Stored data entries
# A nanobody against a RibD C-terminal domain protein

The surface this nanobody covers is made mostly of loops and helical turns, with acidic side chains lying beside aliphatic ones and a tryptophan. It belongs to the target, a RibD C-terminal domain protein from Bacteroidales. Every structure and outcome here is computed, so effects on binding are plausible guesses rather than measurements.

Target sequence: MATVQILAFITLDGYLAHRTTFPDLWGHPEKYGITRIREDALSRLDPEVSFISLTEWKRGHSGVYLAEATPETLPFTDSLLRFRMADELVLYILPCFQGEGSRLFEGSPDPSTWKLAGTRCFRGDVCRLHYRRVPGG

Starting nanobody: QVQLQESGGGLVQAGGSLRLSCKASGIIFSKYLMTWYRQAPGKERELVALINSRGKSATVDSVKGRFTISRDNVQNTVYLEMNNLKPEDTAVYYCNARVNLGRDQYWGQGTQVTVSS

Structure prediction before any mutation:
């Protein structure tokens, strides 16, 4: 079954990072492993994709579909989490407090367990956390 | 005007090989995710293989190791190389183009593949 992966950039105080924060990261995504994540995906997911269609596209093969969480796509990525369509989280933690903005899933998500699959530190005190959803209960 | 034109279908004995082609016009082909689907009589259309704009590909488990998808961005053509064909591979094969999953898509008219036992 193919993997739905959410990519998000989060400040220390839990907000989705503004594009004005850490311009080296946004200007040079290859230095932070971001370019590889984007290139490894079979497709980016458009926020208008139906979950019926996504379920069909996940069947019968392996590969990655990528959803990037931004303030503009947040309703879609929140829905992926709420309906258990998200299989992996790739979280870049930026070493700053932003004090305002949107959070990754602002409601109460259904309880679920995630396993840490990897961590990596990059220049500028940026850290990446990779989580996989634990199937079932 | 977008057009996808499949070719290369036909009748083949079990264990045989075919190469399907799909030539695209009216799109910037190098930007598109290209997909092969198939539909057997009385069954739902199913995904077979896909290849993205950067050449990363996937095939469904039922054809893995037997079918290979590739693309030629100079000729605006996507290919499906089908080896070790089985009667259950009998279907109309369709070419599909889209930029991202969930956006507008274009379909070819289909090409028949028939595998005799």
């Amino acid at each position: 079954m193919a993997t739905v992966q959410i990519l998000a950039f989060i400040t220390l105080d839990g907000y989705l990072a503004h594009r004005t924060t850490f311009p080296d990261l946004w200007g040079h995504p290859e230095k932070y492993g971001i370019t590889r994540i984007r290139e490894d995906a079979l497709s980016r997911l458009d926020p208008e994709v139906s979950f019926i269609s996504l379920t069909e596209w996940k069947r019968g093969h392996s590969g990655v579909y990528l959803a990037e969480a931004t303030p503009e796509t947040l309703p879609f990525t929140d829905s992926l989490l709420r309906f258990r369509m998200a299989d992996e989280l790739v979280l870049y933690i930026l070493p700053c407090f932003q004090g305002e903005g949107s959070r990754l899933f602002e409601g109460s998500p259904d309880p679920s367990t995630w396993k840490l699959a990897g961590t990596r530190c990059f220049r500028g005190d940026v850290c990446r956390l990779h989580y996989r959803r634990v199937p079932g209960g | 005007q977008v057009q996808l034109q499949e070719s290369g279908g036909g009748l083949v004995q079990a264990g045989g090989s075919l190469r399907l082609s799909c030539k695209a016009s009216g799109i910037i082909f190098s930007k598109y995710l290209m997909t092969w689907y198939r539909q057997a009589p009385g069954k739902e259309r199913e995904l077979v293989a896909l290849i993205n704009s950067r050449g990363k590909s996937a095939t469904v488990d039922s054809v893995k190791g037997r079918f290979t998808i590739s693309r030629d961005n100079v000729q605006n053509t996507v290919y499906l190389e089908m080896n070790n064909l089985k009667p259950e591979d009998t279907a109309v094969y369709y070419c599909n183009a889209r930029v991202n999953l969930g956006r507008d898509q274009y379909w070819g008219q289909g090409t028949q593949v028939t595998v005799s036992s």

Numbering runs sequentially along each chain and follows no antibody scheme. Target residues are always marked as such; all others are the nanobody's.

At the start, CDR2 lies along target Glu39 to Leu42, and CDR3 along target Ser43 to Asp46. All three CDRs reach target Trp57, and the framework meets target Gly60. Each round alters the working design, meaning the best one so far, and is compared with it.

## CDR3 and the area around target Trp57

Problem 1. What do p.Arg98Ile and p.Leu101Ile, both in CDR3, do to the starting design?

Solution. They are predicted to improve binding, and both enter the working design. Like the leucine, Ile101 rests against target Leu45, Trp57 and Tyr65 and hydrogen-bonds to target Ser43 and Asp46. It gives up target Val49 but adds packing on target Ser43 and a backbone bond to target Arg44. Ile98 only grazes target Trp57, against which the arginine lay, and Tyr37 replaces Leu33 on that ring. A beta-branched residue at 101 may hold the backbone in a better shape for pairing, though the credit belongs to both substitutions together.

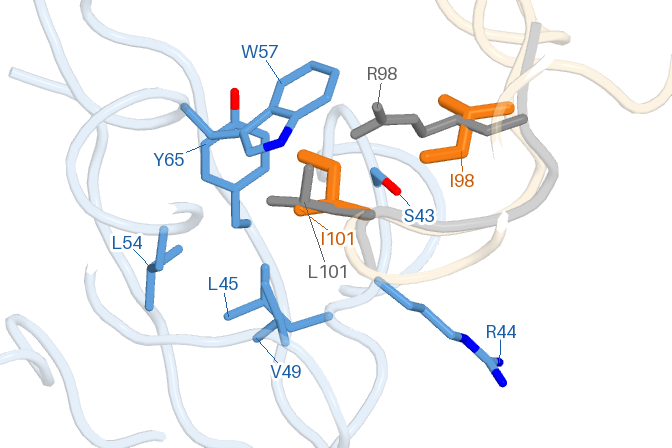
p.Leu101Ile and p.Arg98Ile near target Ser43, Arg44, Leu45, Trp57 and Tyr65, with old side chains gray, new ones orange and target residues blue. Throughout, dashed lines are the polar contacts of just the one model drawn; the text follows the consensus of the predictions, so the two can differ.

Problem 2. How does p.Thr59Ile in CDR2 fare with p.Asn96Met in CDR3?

▶ [TASK BRIEF] Could you reproduce, exactly as written, the lines running from the one with "p.Leu101Ile and p.Arg98Ile" to the end of the entries above?

▶ [SOLUTION FOR THIS EXERCISE]
p.Leu101Ile and p.Arg98Ile near target Ser43, Arg44, Leu45, Trp57 and Tyr65, with old side chains gray, new ones orange and target residues blue. Throughout, dashed lines are the polar contacts of just the one model drawn; the text follows the consensus of the predictions, so the two can differ.

Problem 2. How does p.Thr59Ile in CDR2 fare with p.Asn96Met in CDR3?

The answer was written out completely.